Unusual odors, too hot an indoor environment, improper lighting, noise, vibration, overcrowding, ergonomie stressors, and job-related psychosocial problems can all produce symptoms that are similar to those associated with poor air quality, but IAQ may not be the culprit. Because of the complexity of IAQ problems and building dynamics, as well as the potential for serious human health effects, building owners or managers who suspect IAQ problems should seek the help of competent, qualified IAQ specialists to investigate, diagnose, and mitigate problems.
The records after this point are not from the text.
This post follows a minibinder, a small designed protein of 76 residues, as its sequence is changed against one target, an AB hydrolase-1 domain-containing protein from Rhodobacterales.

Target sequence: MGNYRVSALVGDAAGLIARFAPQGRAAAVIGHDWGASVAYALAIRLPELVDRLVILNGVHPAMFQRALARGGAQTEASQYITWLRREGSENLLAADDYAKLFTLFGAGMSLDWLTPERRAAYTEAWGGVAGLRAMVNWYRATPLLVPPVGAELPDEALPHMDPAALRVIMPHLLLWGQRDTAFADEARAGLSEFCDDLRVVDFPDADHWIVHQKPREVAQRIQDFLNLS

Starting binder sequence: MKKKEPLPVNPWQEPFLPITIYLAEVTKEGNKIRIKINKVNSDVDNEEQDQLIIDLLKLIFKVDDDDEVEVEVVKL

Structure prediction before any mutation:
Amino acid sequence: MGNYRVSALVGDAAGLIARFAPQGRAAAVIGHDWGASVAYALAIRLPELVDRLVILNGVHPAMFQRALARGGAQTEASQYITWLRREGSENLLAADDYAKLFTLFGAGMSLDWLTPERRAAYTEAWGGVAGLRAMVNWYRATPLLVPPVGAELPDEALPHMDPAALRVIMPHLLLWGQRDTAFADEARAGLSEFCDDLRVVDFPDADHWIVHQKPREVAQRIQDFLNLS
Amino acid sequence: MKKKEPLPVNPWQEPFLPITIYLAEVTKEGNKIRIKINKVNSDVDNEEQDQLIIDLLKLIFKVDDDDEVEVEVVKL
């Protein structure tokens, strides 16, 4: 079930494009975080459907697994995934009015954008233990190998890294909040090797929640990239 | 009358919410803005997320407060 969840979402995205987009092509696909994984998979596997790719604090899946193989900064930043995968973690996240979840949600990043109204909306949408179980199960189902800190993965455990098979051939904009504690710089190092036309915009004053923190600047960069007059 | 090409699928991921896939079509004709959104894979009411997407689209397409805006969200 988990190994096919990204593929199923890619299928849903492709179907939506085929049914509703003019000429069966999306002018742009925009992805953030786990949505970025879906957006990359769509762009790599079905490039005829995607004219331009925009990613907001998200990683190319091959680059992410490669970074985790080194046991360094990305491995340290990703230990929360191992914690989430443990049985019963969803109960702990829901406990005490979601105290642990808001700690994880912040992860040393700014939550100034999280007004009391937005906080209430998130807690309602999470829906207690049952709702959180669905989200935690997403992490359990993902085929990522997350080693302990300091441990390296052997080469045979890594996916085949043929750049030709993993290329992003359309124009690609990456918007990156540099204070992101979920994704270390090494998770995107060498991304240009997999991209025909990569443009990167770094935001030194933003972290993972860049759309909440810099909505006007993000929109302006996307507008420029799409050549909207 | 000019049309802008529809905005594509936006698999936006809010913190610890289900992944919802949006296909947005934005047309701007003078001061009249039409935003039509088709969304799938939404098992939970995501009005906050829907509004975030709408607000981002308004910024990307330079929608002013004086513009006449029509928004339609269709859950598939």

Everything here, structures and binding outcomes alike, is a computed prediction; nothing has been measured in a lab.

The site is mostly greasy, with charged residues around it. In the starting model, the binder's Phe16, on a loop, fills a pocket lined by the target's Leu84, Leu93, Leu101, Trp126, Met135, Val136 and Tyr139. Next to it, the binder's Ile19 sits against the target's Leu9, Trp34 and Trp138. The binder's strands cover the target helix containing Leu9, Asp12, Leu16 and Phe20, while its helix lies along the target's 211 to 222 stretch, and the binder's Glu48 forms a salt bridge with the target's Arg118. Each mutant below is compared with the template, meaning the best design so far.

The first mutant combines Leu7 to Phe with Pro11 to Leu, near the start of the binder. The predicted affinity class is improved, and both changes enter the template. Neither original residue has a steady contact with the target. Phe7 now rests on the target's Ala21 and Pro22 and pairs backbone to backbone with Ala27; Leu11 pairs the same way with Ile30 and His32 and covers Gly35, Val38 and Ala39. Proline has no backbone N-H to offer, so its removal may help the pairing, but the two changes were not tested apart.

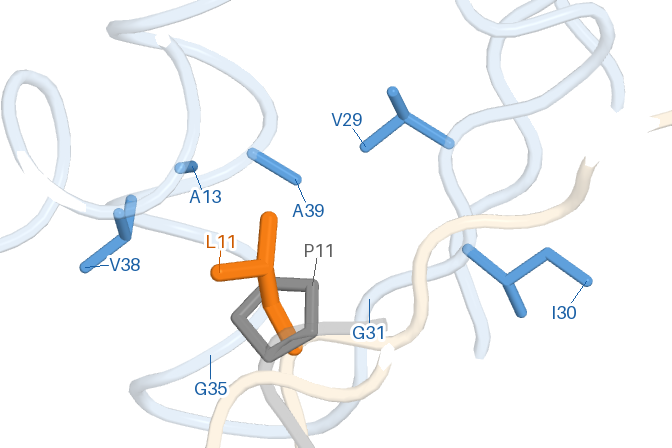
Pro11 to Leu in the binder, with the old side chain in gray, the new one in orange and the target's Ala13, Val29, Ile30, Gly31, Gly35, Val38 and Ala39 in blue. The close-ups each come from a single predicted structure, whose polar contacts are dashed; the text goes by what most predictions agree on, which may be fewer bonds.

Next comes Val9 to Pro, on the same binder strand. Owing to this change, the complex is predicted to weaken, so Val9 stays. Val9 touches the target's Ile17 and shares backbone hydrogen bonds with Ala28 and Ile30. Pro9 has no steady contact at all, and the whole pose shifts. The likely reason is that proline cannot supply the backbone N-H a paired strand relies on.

In order to improve IAQ and prevent contamination by pollutants, the building's architect, engineers, and interior designer must work together. The interior designer can specify appropriate materials, products, and equipment. You should evaluate the amount and toxicity of emissions given off during installation or use, especially where surfaces of possibly polluting materials are exposed to the air and to people. Review maintenance requirements for cleaning processes, stain resistant treatments, and waxing that emit pollutants. When the construction is complete, the interior designer should provide the building's management, users, and owners with appropriate information about maintenance requirements.
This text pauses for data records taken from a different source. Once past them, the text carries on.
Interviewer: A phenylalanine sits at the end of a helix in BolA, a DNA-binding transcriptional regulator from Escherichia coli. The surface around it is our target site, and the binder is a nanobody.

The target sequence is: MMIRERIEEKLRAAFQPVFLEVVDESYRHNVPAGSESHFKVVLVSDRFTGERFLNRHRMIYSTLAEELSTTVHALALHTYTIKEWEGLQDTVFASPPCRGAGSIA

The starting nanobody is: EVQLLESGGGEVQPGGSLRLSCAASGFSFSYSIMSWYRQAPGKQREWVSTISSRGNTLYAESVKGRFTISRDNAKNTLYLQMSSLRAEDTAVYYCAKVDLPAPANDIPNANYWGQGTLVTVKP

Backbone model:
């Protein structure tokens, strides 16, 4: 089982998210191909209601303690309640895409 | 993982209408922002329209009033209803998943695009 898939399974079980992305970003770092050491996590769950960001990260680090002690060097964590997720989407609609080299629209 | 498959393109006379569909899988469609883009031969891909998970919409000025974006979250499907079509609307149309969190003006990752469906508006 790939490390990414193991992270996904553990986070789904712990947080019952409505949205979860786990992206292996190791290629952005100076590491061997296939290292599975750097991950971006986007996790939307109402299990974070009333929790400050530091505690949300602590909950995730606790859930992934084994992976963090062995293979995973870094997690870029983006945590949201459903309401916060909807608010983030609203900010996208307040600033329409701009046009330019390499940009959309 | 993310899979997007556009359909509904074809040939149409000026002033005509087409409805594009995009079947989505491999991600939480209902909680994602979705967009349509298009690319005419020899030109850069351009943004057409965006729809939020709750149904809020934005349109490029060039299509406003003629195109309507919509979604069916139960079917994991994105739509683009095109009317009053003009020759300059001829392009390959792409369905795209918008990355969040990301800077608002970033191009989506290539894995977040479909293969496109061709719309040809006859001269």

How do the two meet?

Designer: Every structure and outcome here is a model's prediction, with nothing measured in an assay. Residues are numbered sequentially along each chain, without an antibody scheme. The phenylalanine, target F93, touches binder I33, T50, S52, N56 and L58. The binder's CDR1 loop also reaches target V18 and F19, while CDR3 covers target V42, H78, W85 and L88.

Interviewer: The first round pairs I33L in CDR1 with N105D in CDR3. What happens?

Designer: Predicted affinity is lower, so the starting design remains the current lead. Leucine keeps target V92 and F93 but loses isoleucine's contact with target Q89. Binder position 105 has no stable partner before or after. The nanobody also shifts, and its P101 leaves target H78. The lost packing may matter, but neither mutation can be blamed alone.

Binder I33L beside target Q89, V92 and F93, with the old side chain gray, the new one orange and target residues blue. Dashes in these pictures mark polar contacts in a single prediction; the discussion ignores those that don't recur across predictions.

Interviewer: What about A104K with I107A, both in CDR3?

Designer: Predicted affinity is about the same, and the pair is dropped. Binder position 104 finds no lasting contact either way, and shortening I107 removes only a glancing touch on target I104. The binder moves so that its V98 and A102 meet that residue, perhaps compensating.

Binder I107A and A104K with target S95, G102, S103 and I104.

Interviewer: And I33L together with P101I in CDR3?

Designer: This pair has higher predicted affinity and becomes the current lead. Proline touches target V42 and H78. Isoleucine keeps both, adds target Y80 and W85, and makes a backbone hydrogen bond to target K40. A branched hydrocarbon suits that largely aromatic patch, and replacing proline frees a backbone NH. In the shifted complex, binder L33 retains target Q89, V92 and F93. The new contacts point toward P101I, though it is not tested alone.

Many of the problems people have with reactions to building contaminants begin with new or renovation construction. Renovations in occupied buildings are especially likely to introduce pollutants into the building's interior. Construction can be compartmentalized using partitions and doors with closers, and connecting plenums can be blocked. The work area must be securely isolated from other occupied spaces, and supplied with extra ventilation via window- or door-mounted fans. Keeping the construction area under negative pressure prevents contaminants from spreading throughout the building. Plugging up air-conditioning returns so that contamination from a construction area can't spread throughout the building also helps. If appropriate, construction workers should use organic vapor respirators with charcoal filters. Emphasize that complying with IAQ requirements also protects construction workers.